What is needed> Go over the material below and report every line that contains the word "polar".

(Beginning of Material provided)

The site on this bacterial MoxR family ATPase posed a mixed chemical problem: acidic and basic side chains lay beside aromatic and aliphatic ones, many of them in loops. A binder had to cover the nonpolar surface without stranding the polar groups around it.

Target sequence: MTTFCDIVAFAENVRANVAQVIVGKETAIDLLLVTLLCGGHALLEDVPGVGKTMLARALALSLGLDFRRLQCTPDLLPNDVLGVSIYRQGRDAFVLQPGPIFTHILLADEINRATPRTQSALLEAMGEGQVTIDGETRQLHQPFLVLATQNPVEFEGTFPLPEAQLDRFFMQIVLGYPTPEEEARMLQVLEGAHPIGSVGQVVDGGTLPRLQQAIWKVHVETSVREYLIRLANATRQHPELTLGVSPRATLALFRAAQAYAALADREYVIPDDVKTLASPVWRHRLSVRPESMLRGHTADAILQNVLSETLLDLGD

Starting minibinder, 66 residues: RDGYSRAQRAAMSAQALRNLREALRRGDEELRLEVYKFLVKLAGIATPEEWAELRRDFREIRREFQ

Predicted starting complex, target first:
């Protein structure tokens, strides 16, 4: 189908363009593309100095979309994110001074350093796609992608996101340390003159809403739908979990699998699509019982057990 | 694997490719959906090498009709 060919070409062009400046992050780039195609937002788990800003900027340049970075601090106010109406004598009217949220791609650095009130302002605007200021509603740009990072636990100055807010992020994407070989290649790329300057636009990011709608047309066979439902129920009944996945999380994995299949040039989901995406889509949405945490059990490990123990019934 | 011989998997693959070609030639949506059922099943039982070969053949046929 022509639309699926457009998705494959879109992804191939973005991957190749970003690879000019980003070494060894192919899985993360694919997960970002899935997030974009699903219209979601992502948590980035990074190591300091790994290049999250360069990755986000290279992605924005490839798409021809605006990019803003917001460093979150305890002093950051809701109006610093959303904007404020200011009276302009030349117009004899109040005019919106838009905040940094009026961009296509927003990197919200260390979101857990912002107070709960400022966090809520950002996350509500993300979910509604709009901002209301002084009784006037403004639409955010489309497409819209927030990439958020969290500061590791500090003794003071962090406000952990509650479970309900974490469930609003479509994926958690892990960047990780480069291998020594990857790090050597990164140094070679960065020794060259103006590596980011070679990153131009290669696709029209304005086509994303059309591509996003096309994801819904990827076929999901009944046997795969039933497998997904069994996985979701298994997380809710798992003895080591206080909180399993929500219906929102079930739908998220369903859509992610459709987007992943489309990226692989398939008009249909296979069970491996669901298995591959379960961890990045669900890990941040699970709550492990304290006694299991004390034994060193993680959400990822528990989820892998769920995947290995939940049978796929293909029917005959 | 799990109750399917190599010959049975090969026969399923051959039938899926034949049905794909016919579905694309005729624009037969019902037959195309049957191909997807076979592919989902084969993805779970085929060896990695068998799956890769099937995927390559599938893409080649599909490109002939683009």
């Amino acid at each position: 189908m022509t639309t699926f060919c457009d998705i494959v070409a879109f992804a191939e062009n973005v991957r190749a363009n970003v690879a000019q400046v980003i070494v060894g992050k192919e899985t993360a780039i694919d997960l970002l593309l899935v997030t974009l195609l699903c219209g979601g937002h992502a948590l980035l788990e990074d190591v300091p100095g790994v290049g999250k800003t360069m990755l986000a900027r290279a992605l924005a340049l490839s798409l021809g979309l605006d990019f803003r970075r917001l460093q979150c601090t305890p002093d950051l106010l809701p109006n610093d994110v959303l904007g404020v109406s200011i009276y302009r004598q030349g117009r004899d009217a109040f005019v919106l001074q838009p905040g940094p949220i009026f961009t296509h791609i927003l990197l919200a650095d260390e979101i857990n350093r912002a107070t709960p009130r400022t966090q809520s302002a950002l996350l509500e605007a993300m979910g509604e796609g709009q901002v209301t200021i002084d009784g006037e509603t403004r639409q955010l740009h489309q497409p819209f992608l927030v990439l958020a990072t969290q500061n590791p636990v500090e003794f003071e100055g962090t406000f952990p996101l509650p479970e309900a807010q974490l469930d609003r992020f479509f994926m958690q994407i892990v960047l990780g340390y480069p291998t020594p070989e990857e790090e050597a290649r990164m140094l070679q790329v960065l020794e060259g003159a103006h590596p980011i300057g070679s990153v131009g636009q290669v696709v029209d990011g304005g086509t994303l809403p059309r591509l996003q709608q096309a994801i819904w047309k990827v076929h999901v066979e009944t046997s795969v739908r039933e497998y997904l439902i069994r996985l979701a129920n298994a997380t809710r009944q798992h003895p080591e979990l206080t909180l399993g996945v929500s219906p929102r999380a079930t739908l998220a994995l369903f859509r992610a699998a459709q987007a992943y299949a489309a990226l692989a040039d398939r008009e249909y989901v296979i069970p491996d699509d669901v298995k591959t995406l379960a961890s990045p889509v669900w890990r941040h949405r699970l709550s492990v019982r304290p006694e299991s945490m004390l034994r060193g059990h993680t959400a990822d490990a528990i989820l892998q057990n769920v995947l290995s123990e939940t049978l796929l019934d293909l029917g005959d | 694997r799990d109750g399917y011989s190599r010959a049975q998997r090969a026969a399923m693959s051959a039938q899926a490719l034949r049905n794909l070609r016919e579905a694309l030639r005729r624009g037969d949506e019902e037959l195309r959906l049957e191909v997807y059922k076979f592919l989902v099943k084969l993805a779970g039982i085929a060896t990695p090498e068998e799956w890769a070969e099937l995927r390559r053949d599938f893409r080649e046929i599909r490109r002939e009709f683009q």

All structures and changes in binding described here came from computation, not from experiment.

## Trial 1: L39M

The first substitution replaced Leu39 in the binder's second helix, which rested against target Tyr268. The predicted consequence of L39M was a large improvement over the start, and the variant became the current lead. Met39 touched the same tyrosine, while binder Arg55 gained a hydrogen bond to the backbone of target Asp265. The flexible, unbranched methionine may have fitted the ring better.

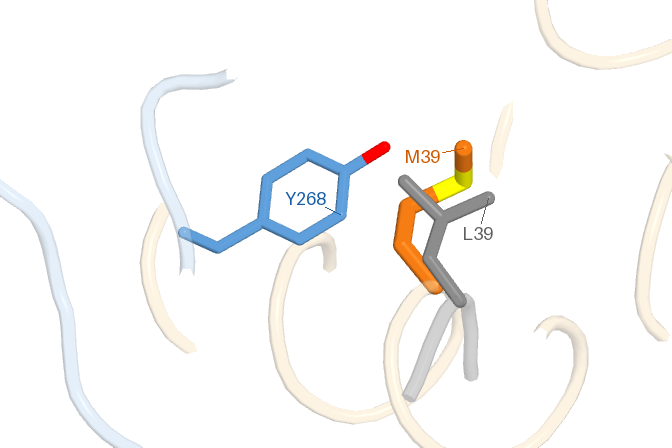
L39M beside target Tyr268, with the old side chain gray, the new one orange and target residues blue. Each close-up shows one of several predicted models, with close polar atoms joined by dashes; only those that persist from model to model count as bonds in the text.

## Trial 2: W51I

(End of Material provided)

Expected answer>
The site on this bacterial MoxR family ATPase posed a mixed chemical problem: acidic and basic side chains lay beside aromatic and aliphatic ones, many of them in loops. A binder had to cover the nonpolar surface without stranding the polar groups around it.
L39M beside target Tyr268, with the old side chain gray, the new one orange and target residues blue. Each close-up shows one of several predicted models, with close polar atoms joined by dashes; only those that persist from model to model count as bonds in the text.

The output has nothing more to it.